NEW YORK Imports of oil country tubular goods (OCTG) spiked more than expected in August, with preliminary data showing inflows of 342,204 tonnes.
Thats up 61.8 percent from 211,479 tonnes imported in July and marks the highest level since May 2012, when 348,464 tonnes were brought ashore, according to the U.S. Commerce Departments Import Administration.
Argentina led the increase, with 96,024 tonnes compared with 7,340 tonnes in July and an average of 11,972 tonnes per month shipped to the United States during the first seven months of the year.

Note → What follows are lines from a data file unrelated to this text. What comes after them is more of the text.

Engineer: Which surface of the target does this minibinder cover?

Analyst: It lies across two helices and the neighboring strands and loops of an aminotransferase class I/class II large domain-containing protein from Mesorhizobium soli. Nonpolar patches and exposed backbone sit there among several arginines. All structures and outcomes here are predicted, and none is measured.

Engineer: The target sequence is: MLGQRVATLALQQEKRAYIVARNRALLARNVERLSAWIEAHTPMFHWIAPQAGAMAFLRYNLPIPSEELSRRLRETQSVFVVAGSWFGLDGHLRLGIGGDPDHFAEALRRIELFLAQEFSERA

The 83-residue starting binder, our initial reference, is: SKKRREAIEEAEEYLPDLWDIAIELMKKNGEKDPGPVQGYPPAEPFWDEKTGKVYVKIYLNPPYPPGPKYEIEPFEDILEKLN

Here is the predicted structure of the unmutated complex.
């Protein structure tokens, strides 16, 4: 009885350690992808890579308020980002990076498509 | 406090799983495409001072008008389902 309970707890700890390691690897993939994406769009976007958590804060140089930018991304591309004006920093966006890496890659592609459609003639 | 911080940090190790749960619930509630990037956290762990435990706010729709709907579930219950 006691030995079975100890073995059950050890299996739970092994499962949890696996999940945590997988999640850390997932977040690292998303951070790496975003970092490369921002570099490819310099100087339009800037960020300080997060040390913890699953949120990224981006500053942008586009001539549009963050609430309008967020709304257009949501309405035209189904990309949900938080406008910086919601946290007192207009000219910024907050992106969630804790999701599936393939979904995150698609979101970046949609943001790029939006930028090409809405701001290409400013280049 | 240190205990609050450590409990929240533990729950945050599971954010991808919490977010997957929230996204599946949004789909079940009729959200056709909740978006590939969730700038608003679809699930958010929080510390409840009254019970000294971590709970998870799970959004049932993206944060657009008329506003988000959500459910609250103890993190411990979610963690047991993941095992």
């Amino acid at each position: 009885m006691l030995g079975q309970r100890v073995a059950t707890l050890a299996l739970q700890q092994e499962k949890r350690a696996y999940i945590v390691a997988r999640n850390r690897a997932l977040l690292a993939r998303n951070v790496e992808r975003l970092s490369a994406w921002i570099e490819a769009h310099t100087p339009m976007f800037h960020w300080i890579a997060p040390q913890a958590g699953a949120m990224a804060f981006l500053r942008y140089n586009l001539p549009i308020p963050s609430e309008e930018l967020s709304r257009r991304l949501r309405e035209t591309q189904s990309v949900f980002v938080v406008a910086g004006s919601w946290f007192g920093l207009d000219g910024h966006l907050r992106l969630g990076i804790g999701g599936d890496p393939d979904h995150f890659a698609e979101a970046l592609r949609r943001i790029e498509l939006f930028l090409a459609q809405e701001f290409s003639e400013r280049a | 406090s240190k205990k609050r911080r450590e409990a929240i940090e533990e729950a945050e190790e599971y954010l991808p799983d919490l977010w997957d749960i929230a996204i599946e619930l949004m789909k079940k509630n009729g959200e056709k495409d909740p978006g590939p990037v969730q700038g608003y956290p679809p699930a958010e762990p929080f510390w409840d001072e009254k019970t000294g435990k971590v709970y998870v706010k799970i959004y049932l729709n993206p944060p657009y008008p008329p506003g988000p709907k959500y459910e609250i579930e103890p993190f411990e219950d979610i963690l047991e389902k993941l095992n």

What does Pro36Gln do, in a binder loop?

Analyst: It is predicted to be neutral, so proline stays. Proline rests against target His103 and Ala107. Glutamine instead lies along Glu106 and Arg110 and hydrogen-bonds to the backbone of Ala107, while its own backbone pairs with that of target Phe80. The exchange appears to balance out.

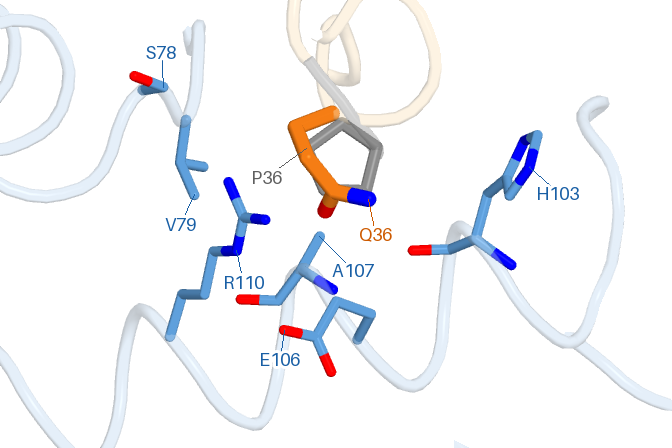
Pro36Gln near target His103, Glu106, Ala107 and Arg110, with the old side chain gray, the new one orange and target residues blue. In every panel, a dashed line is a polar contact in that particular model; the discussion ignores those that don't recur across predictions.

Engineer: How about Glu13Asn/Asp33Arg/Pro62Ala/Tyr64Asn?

Market participants were surprised with the increase, as the country wasnt named in a recently filed anti-dumping case by domestic producers against nine countries. Sources had expected a rise in imports from some of the countries involved in the probe before preliminary decisions are made by Commerce later this year.
The U.S. International Trade Commission revoked anti-dumping duties on OCTG imports from Argentina to the United States in 2007.
South Korea shipped 78,081 tonnes of OCTG in August, according to the preliminary data, a 43.2-percent increase from July and the highest level since January, in line with expectations.
"We will see some increase in imports (from the countries involved in the OCTG case) and its reflected in what were seeing in the figures," one trader said.
Other countries involved in the case also shipped more in August than July, with India stepping up OCTG imports to 21,301 tonnes from 7,888 tonnes, Vietnam shipping 14,662 tonnes compared with 491.9 tonnes and Ukraine more than doubling its imports to 9,464 tonnes from 4,040 tonnes.
Meanwhile, preliminary line pipe imports totaled 159,092 tonnes in August, down 12 percent from 180,695 tonnes in July. The last time they fell below this level was in September 2012, when 148,369 tonnes of line pipe were imported.